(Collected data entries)
○ ○ ○ ○ ○

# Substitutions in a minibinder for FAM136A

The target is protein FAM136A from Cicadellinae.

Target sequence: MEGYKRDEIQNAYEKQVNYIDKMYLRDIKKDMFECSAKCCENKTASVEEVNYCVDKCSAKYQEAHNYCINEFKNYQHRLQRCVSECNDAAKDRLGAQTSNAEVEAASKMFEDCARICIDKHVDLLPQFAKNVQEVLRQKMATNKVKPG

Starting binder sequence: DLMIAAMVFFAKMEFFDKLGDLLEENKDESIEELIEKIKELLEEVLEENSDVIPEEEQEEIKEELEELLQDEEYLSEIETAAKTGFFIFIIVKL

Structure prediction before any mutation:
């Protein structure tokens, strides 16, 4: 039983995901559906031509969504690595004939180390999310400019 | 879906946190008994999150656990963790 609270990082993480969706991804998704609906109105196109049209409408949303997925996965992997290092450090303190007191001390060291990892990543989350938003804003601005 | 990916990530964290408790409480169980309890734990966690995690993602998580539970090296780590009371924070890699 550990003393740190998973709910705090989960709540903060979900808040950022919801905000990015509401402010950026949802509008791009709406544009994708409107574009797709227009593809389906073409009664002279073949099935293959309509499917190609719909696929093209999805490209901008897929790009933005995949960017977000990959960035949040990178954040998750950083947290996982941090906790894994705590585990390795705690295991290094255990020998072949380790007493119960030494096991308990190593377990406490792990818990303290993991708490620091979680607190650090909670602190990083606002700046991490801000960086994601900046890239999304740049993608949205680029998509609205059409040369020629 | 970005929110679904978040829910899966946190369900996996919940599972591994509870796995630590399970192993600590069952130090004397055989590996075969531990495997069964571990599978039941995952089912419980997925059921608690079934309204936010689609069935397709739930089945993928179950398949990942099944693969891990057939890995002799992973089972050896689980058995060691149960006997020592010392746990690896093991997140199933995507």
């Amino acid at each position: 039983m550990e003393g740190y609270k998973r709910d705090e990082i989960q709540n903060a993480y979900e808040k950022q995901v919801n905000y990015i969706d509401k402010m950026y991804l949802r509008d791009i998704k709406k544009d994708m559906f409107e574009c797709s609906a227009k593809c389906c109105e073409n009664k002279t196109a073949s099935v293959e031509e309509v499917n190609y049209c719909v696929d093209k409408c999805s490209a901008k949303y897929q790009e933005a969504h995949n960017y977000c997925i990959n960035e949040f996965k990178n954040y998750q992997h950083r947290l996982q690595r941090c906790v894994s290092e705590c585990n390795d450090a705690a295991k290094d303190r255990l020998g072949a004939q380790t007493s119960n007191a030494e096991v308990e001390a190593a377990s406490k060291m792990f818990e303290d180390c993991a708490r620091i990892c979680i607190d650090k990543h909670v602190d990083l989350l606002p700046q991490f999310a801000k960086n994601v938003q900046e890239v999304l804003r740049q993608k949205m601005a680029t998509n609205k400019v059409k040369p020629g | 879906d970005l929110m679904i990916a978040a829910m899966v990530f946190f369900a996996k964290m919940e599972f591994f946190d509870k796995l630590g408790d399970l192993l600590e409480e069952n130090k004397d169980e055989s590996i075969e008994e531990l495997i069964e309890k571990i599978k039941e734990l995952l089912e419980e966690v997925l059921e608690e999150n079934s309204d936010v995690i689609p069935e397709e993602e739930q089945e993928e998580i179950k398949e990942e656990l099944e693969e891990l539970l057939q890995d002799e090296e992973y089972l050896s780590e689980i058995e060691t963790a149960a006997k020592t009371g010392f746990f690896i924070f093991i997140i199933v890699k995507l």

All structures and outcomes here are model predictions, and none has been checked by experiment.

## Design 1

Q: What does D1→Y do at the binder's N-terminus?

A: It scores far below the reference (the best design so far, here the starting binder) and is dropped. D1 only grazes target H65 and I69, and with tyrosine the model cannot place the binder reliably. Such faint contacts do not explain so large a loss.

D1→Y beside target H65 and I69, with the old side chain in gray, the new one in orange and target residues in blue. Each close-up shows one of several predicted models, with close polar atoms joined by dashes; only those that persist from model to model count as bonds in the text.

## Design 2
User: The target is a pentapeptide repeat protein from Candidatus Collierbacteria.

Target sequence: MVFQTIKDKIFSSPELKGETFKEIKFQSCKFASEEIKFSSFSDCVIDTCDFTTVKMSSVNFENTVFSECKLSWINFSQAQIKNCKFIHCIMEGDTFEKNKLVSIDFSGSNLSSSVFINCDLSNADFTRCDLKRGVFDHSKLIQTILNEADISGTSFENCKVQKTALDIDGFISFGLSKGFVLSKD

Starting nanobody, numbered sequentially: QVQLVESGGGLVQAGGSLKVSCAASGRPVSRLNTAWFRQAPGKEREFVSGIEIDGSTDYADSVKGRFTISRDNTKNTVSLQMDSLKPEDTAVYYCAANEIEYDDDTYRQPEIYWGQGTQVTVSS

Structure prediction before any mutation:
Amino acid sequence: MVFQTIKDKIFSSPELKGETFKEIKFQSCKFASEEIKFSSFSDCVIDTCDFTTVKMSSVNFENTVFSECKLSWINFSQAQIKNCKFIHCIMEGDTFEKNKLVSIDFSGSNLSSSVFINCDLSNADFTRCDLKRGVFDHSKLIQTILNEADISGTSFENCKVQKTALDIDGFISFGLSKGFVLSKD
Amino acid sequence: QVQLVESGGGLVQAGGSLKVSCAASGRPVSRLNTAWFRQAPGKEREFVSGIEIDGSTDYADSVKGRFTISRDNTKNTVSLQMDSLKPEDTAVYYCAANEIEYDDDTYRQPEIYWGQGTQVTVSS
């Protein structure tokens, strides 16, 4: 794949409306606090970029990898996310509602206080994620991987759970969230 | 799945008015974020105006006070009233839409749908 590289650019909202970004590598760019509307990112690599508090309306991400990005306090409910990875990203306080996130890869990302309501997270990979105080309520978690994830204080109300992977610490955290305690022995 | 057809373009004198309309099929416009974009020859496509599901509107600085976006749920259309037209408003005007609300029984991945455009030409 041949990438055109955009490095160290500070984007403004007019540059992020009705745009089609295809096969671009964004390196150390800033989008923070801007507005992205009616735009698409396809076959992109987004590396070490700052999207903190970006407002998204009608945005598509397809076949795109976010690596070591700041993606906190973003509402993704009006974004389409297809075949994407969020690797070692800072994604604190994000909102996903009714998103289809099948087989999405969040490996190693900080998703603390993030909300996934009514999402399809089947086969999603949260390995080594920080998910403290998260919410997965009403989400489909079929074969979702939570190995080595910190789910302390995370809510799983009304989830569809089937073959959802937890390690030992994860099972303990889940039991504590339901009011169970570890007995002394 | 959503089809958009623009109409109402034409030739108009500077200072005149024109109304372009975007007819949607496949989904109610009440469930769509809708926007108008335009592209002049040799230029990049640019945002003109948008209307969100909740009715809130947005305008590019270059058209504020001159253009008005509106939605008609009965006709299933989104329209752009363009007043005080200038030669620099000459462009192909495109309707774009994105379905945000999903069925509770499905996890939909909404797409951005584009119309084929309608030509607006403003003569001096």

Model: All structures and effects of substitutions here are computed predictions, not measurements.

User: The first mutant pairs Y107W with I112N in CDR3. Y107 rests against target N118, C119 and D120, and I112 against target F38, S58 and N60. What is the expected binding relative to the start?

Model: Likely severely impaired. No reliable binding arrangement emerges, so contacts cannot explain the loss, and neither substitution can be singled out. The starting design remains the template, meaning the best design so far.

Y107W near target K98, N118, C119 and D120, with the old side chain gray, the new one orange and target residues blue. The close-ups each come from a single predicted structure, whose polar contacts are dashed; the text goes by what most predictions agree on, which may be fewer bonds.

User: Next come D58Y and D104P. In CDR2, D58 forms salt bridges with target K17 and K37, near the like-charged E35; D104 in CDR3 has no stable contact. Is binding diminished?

○ ○ ○ ○ ○

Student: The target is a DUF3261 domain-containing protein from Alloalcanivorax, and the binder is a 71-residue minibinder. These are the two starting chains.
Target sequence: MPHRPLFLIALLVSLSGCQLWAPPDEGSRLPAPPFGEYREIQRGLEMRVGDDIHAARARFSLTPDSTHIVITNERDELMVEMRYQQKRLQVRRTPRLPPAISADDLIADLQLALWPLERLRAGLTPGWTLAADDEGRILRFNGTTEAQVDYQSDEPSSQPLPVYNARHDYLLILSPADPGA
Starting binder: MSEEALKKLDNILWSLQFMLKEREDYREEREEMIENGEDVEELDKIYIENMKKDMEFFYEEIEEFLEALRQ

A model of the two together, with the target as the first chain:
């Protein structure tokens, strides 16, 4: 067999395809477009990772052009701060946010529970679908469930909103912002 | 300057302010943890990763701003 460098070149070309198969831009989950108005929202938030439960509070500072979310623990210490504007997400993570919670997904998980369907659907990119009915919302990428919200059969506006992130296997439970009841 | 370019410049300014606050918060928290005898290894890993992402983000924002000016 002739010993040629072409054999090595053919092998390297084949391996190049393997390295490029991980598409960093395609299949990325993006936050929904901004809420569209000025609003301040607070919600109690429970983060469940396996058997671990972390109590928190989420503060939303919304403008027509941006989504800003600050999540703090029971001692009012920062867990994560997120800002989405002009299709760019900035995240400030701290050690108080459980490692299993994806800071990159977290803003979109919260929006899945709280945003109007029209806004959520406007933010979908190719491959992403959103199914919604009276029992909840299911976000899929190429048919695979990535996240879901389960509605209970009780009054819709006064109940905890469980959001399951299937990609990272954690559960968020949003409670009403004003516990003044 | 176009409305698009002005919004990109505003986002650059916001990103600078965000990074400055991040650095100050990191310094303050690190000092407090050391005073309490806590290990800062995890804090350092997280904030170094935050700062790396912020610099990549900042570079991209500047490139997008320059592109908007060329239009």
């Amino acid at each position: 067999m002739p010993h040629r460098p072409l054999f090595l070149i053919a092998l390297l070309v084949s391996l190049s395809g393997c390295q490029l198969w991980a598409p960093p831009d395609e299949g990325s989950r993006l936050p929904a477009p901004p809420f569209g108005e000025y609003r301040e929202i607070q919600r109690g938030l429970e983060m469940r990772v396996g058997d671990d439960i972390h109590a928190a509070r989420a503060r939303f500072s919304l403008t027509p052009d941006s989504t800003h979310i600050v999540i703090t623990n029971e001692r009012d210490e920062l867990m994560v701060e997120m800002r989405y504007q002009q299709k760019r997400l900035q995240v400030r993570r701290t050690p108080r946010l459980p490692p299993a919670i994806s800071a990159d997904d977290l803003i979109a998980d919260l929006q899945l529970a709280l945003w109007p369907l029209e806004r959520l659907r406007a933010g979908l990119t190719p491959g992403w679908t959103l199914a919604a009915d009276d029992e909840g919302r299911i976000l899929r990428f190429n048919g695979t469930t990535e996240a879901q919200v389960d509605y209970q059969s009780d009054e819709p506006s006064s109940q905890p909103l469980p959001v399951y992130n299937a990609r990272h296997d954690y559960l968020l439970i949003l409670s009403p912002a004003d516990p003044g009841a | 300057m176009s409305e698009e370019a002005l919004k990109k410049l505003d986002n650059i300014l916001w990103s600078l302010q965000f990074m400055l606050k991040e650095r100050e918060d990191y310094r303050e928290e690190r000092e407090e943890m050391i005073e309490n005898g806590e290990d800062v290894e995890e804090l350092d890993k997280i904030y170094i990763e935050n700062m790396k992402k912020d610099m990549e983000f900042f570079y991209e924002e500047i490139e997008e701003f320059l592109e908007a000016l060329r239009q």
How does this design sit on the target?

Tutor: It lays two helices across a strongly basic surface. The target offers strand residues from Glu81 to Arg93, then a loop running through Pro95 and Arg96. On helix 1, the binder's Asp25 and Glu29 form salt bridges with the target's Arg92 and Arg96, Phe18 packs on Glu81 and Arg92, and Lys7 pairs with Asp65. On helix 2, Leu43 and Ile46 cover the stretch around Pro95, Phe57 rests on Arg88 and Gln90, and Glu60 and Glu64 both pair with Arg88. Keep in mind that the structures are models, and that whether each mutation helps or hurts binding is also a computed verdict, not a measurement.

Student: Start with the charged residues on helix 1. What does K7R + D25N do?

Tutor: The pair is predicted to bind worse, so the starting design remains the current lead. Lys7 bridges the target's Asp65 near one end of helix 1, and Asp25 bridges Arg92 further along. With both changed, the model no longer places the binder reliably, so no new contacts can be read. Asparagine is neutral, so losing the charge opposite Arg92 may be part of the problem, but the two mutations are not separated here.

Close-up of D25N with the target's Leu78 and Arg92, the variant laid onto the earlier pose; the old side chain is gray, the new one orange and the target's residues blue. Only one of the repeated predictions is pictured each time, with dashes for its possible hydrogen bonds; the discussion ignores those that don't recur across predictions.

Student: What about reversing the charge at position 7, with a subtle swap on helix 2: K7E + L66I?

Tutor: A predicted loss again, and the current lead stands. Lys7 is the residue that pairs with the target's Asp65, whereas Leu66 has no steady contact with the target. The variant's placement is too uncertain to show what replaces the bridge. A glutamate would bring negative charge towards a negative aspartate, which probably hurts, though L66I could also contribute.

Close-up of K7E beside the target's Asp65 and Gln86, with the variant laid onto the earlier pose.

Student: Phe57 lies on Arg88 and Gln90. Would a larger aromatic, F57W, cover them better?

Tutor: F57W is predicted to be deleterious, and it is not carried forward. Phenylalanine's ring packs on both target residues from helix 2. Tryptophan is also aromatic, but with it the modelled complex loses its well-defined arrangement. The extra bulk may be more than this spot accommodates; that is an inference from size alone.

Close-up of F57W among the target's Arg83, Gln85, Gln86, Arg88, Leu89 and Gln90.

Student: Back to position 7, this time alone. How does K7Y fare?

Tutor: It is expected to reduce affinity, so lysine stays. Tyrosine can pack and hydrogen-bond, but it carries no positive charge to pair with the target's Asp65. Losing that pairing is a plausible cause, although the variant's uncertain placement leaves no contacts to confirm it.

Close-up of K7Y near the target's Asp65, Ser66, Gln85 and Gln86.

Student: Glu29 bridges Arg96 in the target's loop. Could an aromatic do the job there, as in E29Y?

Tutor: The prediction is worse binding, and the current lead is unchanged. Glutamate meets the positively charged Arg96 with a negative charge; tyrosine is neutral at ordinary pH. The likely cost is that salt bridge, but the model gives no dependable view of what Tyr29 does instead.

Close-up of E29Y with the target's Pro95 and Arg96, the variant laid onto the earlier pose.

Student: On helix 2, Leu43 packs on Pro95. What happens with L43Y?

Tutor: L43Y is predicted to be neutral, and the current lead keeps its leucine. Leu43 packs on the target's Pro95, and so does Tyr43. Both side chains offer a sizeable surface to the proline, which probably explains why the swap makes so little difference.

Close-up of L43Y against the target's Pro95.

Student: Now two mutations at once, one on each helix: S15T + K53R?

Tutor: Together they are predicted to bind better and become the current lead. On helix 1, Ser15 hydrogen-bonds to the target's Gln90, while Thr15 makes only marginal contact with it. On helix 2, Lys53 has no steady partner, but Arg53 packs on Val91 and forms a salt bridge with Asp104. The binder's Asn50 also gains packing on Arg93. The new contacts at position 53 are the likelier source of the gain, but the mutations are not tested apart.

○ ○ ○ ○ ○

◆ Task ◆
Take the entries above and return only the lines from the one with "Close-up of E29Y" to the one with "Close-up of L43Y against the target's Pro95.", both included, unchanged.

◆ Answer box ◆
Close-up of E29Y with the target's Pro95 and Arg96, the variant laid onto the earlier pose.

Student: On helix 2, Leu43 packs on Pro95. What happens with L43Y?

Tutor: L43Y is predicted to be neutral, and the current lead keeps its leucine. Leu43 packs on the target's Pro95, and so does Tyr43. Both side chains offer a sizeable surface to the proline, which probably explains why the swap makes so little difference.

Close-up of L43Y against the target's Pro95.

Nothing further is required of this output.